_WHAT YOU HAVE TO DO:_ The response must consist of the lines below from the one with "## 7. I52S+S54V" through the one with "## 9. I52M+F53Y+Y58E", exactly as they appear and with both ends kept.

_Dataset entries:_
##########
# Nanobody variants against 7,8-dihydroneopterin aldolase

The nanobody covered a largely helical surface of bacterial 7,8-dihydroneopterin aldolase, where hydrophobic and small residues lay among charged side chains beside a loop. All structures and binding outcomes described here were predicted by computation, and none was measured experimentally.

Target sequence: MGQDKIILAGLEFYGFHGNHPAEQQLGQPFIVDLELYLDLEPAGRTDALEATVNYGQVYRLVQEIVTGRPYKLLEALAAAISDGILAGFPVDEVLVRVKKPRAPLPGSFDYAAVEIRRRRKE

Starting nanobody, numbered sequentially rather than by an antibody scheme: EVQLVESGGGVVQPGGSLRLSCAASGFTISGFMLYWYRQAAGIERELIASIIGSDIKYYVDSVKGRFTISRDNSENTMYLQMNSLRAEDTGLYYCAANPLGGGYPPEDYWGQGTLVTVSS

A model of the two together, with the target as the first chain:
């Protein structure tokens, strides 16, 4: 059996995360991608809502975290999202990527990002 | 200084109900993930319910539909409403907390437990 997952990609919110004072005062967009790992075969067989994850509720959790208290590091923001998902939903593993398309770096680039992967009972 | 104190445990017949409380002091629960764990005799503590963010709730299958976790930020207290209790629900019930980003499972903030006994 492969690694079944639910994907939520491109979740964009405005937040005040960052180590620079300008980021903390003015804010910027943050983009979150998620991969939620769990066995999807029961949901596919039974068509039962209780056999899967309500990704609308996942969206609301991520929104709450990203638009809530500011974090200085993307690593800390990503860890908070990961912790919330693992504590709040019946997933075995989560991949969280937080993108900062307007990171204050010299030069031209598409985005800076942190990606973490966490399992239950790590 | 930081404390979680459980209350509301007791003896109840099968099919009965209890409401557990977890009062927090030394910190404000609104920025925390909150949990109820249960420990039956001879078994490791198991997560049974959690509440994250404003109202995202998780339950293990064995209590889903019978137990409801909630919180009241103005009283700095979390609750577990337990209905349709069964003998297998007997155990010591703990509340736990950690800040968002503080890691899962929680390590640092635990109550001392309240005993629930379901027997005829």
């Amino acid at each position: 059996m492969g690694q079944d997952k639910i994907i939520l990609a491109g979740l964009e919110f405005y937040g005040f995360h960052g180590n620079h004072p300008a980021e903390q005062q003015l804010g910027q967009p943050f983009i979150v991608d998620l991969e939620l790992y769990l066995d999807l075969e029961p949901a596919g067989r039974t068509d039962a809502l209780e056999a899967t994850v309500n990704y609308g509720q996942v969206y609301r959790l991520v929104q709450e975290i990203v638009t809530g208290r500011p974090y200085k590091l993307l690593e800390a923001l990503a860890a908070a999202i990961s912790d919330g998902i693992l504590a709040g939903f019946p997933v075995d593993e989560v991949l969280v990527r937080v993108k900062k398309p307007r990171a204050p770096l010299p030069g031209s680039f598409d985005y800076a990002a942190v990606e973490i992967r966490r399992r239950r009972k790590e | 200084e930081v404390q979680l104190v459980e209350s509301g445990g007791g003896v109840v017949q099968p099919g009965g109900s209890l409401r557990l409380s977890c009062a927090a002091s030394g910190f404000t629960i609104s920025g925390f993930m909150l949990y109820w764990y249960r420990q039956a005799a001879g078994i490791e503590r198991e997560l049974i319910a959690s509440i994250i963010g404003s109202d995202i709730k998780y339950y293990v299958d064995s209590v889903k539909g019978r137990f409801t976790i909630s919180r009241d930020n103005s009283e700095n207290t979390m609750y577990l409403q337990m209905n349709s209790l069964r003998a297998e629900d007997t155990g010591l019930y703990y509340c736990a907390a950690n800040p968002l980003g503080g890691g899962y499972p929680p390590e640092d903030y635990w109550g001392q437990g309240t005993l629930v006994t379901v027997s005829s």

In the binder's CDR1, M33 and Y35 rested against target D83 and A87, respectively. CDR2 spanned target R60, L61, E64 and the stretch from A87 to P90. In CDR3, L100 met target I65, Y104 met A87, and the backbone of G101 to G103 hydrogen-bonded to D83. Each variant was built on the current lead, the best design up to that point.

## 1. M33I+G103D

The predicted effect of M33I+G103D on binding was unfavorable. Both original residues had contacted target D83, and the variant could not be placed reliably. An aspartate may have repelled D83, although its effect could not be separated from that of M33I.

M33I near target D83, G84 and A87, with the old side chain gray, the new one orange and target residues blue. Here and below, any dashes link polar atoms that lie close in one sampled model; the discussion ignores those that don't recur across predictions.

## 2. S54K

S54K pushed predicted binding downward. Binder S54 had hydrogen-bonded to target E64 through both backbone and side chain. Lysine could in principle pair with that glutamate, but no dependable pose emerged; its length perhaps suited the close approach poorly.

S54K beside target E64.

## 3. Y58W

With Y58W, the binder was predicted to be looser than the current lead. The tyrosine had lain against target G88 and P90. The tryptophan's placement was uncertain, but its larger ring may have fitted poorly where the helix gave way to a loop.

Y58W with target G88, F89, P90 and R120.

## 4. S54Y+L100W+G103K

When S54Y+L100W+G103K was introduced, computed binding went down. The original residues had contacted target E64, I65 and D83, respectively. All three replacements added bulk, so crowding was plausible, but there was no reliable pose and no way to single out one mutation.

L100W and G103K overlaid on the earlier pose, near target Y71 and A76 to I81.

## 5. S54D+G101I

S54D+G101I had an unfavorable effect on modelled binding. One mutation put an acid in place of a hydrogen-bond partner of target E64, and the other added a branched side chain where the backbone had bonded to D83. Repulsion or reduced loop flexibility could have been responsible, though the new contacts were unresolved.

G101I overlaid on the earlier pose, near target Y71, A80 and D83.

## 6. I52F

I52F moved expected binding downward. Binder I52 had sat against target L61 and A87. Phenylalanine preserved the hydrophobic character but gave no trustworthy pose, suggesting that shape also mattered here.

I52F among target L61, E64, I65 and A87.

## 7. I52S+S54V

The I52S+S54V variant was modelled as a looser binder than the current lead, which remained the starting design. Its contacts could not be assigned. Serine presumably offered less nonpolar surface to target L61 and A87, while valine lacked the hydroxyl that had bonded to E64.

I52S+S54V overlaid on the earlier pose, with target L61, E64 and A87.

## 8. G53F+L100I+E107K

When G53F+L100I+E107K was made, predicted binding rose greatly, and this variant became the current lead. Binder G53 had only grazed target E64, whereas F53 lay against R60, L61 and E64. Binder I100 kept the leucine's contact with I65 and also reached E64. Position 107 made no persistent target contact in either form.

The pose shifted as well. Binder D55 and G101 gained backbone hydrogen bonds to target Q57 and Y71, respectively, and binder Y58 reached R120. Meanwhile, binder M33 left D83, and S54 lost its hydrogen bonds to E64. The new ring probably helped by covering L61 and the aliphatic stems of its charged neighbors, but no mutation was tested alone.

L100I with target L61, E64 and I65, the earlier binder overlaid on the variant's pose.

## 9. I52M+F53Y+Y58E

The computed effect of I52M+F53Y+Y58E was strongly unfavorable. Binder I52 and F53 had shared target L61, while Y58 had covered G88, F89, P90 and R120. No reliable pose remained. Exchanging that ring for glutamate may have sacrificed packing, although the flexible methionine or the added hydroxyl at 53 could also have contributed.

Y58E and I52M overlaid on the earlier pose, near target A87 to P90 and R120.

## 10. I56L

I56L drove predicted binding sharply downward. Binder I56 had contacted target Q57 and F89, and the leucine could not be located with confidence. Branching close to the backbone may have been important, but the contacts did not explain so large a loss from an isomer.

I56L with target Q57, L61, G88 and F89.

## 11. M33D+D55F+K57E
##########
_SOLVED EXERCISE:_
## 7. I52S+S54V

The I52S+S54V variant was modelled as a looser binder than the current lead, which remained the starting design. Its contacts could not be assigned. Serine presumably offered less nonpolar surface to target L61 and A87, while valine lacked the hydroxyl that had bonded to E64.

I52S+S54V overlaid on the earlier pose, with target L61, E64 and A87.

## 8. G53F+L100I+E107K

When G53F+L100I+E107K was made, predicted binding rose greatly, and this variant became the current lead. Binder G53 had only grazed target E64, whereas F53 lay against R60, L61 and E64. Binder I100 kept the leucine's contact with I65 and also reached E64. Position 107 made no persistent target contact in either form.

The pose shifted as well. Binder D55 and G101 gained backbone hydrogen bonds to target Q57 and Y71, respectively, and binder Y58 reached R120. Meanwhile, binder M33 left D83, and S54 lost its hydrogen bonds to E64. The new ring probably helped by covering L61 and the aliphatic stems of its charged neighbors, but no mutation was tested alone.

L100I with target L61, E64 and I65, the earlier binder overlaid on the variant's pose.

## 9. I52M+F53Y+Y58E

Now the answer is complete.